Consider a business model in which two products, X and Y are produced. There are 160 pounds of material and 120 hours of labor available. It requires 4 pounds of material and 2 hours of labor to produce one unit of X. It requires 4 pounds of material and 6 units of labor to produce one unit of Y.

The profit for X is $35 and the profit for Y is $55. The business needs to know how many units of each product to produce to maximize resources and maximize profits. Express your answer in (x = , y = )

Maximize Z = 35x + 55y

subject to:

4x + 4y = 160

2x + 6y = 120

Answer 1

The maximum profit is $1600 at x=30 and y=10.

Explanation:

Let x be the number of units of product X.

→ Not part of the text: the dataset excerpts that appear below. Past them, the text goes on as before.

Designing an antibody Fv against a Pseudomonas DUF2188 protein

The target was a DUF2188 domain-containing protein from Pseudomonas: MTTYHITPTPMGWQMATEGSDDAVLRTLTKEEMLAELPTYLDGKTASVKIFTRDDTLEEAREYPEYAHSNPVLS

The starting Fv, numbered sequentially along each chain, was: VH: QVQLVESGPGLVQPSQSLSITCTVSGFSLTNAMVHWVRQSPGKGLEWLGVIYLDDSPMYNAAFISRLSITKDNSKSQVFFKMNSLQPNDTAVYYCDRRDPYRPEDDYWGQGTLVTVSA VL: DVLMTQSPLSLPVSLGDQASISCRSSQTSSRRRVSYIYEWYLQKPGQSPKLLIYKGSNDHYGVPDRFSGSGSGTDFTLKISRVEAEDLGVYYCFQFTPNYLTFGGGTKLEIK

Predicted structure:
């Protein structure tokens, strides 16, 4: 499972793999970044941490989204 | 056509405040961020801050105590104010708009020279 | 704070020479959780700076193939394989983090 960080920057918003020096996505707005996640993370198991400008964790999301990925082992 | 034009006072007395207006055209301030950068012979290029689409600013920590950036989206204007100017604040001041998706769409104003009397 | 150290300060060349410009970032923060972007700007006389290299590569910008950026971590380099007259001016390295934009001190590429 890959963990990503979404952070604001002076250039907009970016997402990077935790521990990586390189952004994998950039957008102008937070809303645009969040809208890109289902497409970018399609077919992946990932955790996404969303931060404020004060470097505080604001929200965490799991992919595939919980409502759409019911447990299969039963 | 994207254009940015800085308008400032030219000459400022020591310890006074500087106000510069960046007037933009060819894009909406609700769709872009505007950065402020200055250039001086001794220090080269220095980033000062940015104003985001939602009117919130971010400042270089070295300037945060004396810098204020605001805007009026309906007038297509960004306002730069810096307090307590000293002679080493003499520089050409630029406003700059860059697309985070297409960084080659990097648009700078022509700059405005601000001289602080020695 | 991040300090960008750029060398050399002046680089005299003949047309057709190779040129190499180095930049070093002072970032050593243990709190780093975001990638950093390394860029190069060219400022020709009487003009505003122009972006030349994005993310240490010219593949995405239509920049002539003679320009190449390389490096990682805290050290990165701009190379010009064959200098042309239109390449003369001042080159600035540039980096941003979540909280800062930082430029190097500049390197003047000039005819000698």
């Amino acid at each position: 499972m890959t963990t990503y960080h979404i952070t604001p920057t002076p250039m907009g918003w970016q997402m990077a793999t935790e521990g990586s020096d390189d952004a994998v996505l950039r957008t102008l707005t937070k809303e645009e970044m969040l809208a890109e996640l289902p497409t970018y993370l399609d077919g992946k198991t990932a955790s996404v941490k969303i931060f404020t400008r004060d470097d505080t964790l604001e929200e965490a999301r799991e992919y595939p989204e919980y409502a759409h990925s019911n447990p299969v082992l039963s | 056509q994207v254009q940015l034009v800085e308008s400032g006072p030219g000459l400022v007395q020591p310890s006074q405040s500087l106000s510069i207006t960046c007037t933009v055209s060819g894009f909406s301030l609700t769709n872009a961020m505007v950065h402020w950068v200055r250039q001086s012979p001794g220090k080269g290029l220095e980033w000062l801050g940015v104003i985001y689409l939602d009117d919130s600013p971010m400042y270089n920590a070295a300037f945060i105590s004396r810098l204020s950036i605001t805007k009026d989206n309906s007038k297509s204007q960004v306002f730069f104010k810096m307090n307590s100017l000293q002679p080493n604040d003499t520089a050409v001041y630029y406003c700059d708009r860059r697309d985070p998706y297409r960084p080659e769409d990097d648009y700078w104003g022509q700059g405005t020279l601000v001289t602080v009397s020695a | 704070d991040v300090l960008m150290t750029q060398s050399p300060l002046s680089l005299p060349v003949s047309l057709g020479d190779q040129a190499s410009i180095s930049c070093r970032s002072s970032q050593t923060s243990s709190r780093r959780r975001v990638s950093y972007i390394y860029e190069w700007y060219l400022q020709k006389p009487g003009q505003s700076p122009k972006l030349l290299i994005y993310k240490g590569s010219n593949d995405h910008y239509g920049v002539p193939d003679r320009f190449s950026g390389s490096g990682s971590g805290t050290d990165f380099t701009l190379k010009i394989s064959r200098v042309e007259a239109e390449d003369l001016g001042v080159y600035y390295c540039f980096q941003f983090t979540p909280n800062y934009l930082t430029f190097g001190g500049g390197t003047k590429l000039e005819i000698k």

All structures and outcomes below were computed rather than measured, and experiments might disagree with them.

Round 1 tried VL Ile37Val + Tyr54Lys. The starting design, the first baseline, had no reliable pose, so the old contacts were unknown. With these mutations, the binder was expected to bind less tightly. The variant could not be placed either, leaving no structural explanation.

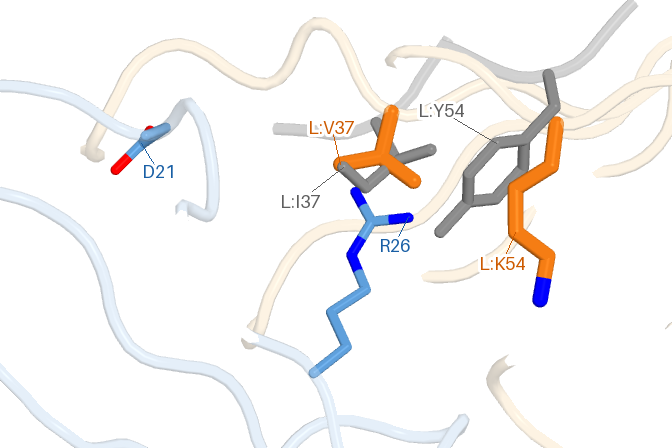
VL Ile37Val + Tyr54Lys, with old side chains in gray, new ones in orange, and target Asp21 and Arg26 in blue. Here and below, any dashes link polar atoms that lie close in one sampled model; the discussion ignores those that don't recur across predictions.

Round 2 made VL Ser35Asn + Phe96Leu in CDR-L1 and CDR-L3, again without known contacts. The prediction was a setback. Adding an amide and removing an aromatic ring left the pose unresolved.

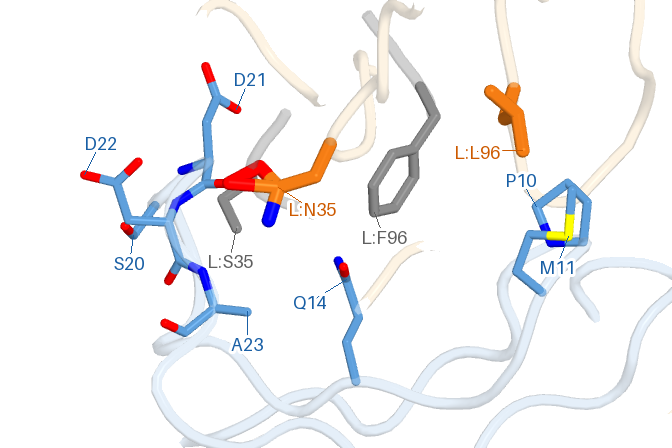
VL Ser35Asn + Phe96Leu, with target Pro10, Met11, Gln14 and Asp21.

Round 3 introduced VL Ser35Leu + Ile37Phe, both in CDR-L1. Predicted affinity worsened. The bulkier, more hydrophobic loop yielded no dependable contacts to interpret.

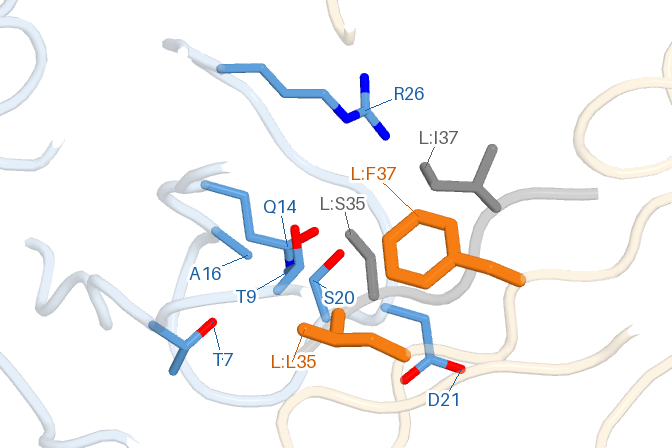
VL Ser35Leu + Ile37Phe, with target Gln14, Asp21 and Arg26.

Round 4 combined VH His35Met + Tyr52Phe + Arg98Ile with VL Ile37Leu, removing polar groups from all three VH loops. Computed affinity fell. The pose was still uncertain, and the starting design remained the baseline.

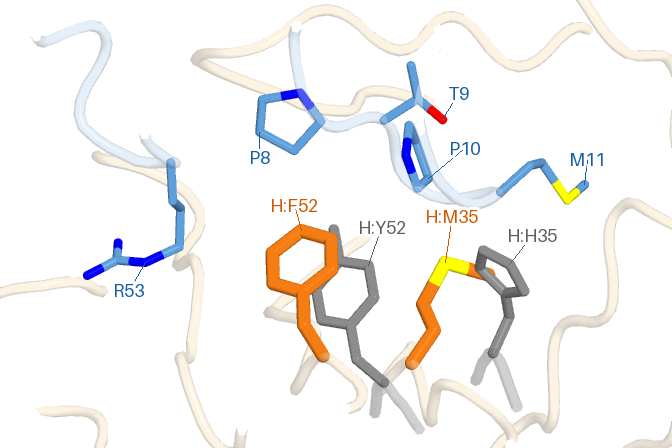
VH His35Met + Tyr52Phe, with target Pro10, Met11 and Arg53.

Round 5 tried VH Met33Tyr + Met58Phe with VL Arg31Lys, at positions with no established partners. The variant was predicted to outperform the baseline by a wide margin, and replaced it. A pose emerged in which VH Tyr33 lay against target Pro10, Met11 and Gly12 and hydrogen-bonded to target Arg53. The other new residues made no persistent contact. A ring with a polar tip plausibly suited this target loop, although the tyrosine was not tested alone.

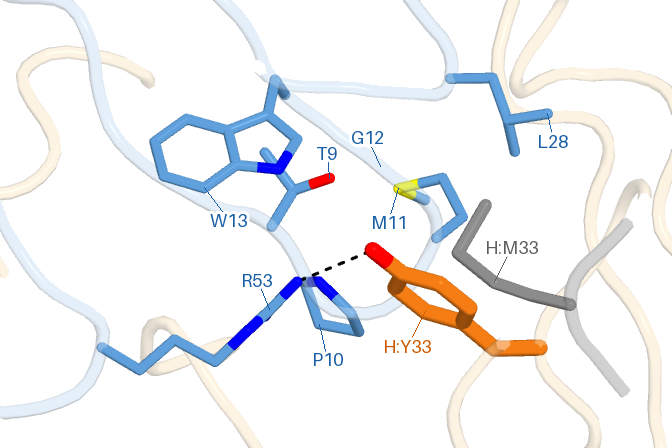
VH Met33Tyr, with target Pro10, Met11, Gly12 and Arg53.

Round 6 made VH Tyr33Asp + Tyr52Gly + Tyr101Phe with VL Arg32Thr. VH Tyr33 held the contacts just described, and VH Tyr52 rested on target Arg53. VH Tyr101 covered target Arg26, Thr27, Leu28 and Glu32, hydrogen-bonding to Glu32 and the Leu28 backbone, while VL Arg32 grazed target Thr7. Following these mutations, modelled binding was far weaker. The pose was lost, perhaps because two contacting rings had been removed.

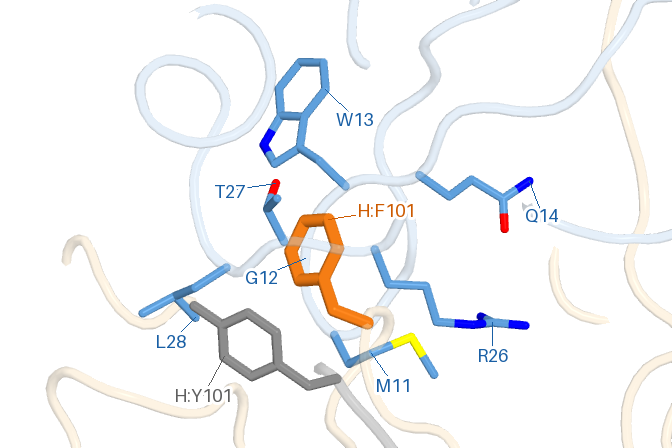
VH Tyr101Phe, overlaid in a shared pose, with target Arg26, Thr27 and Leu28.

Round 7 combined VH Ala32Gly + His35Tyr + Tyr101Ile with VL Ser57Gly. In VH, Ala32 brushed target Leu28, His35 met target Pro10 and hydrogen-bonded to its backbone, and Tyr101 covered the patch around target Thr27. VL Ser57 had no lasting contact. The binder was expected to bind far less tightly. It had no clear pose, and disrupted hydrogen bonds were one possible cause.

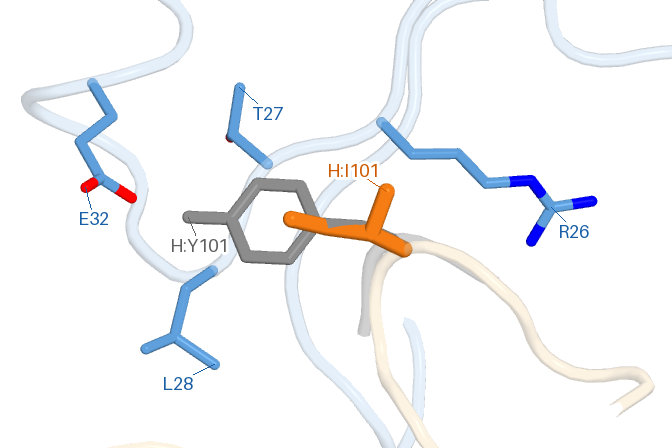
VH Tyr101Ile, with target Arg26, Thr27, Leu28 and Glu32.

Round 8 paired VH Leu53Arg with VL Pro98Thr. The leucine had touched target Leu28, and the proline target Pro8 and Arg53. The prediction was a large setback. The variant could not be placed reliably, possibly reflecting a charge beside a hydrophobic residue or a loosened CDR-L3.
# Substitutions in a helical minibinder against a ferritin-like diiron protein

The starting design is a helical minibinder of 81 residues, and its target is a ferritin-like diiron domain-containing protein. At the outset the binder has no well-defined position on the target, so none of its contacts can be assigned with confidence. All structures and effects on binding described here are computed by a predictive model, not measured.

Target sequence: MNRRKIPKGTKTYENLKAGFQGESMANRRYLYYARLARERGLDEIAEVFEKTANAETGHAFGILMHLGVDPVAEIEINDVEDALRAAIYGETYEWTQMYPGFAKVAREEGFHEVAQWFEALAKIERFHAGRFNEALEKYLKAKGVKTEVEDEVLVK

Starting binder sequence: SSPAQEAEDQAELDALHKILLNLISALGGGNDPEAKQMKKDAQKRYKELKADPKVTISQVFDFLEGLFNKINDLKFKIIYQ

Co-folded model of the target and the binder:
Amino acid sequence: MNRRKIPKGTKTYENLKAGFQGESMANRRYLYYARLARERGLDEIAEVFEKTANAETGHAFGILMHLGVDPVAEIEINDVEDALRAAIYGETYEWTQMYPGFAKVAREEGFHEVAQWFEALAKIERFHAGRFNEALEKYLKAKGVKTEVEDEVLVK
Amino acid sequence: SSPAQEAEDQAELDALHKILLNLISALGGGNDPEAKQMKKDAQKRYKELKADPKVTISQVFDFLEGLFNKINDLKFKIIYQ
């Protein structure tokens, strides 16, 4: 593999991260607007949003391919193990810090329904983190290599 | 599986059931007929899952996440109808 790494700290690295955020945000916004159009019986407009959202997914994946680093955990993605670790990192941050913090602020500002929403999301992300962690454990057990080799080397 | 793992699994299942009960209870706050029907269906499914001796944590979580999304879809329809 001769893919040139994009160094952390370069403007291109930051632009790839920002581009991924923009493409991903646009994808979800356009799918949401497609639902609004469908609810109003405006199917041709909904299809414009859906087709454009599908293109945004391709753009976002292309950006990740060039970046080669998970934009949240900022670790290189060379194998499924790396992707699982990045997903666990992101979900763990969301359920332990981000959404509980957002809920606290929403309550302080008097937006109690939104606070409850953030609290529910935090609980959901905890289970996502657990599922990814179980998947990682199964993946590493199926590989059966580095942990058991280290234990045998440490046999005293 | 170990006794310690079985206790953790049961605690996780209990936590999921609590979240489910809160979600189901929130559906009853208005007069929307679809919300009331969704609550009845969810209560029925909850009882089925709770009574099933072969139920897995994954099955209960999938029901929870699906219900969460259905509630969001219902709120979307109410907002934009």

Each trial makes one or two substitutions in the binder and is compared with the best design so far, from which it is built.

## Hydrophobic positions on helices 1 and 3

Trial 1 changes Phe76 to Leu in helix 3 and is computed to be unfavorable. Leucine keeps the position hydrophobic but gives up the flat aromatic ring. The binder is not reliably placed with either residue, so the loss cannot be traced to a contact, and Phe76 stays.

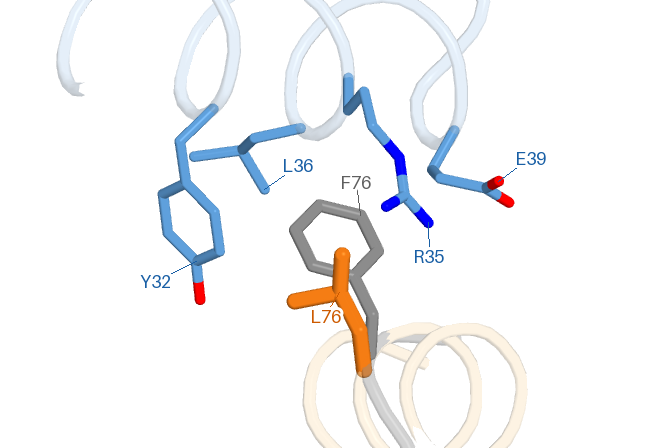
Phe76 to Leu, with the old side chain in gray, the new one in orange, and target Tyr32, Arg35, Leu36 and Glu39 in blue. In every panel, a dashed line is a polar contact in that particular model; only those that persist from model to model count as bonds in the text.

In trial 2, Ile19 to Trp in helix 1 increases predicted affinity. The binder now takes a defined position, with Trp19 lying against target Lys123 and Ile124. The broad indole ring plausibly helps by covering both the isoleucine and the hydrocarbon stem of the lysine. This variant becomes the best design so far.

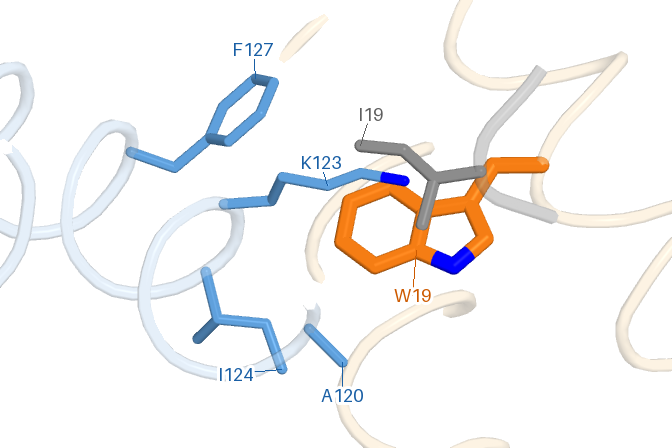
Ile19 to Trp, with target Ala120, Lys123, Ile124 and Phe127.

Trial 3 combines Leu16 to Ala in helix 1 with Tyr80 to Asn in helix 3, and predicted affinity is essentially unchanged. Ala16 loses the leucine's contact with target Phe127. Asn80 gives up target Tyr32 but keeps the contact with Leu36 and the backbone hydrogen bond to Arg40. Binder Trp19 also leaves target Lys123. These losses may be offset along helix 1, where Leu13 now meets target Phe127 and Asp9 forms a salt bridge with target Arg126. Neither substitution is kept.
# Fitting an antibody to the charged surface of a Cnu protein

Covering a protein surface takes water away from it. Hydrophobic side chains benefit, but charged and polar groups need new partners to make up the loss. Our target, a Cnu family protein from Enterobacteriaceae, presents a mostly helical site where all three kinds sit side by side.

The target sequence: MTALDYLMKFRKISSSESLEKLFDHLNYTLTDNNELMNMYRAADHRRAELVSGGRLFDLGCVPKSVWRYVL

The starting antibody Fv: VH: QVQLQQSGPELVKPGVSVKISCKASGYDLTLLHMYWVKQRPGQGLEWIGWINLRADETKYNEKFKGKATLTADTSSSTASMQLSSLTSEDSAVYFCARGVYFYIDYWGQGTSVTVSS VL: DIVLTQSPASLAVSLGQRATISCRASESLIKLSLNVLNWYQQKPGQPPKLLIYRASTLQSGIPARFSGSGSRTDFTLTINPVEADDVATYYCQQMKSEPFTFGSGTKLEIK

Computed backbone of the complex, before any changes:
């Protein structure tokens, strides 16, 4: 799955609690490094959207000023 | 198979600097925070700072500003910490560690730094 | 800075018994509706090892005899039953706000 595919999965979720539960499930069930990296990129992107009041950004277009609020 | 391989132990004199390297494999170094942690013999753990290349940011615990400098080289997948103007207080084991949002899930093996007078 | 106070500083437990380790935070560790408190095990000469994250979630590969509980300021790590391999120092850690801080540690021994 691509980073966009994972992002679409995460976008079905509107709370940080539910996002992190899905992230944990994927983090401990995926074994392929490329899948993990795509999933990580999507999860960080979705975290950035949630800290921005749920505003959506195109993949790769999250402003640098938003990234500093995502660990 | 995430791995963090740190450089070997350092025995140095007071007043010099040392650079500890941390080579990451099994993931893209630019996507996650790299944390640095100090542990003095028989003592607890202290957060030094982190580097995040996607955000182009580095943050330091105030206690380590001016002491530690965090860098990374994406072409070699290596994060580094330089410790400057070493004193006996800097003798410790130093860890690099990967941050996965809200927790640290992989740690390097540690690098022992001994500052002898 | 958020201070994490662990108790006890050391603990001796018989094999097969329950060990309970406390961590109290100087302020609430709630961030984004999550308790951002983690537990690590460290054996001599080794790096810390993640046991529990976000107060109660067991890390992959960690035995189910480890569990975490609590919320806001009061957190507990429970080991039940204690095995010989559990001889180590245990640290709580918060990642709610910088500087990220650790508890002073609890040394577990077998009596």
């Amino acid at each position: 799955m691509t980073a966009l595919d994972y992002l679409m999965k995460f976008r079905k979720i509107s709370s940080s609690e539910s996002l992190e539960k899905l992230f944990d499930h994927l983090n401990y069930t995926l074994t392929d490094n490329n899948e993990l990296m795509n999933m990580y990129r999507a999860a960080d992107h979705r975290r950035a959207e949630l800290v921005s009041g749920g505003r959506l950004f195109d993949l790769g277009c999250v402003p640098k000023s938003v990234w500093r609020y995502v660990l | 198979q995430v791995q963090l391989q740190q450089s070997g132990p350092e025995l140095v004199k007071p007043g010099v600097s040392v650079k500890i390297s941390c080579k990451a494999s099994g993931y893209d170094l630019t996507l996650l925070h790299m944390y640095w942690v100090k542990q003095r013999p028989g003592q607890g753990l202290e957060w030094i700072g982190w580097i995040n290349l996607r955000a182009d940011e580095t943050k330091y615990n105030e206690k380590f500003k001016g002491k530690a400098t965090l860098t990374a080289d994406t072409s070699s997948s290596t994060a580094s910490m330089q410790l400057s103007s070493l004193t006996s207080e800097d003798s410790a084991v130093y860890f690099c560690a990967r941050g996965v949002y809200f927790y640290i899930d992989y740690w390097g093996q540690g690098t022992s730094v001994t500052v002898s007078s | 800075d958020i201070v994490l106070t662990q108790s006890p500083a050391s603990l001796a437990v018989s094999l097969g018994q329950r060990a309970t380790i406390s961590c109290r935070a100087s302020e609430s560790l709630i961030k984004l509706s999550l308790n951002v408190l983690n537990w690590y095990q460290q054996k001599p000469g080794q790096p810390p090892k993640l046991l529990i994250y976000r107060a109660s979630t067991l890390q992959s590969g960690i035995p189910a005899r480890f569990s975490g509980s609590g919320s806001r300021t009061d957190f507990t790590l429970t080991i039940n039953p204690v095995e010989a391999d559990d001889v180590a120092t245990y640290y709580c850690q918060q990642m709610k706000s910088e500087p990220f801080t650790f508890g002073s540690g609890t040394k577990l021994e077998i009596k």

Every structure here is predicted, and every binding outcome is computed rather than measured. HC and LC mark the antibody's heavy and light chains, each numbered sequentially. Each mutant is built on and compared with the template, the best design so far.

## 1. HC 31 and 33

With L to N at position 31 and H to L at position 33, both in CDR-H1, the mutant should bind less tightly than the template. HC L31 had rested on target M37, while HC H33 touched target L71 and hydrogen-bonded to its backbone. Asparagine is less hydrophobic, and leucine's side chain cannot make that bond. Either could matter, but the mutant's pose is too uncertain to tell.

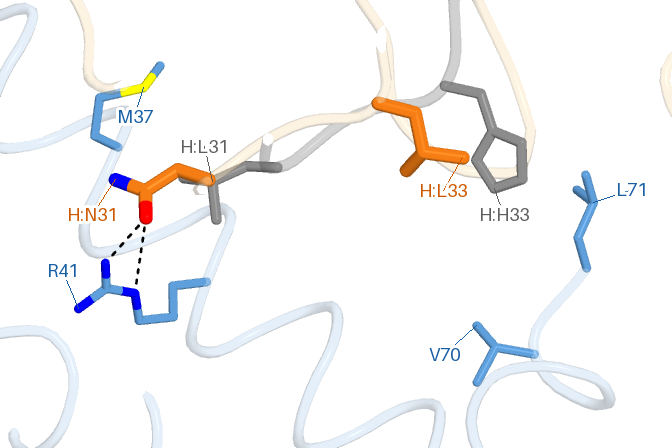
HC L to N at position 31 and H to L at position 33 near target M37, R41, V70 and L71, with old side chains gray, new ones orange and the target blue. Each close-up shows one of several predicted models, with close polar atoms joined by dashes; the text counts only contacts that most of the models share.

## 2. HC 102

y be the number of units of product Y.

The profit for X is $35 and the profit for Y is $55.

Maximize
`Z = 35x + 55y` ..... (1)

It requires 4 pounds of material and 2 hours of labor to produce one unit of X. It requires 4 pounds of material and 6 units of labor to produce one unit of Y.

Total material = 4x+4y

Total labor = 2x+6y

There are 160 pounds of material and 120 hours of labor available.

`4x+4y\leq 160` .... (2)

`2x+6y\leq 120` ..... (3)

`x\geq 0,y\geq 0`

The related line of inequality (2) and (3) are solid line because the sign of equality "≤" contains all the point on line in the solution set.

Check the inequalities by (0,0).

`4(0)+4(0)\leq 160`

`0\leq 160`

This statement is true.

`2x+6y\leq 120`

`2(0)+6(0)\leq 120`

`0\leq 120`

It means shaded region of both inequalities contain (0,0).

The extreme points of common shaded region are (0,0), (0,20), (40,0) and (30,10).

At (0,0),

`Z = 35(0) + 55(0)=0`

At (0,20),

`Z = 35(0) + 55(20)=110`

At (40,0),

`Z = 35(40) + 55(0)=140`

At (30,10),

`Z = 35(30) + 55(10)=1600`

Therefore the maximum profit is $1600 at x=30 and y=10.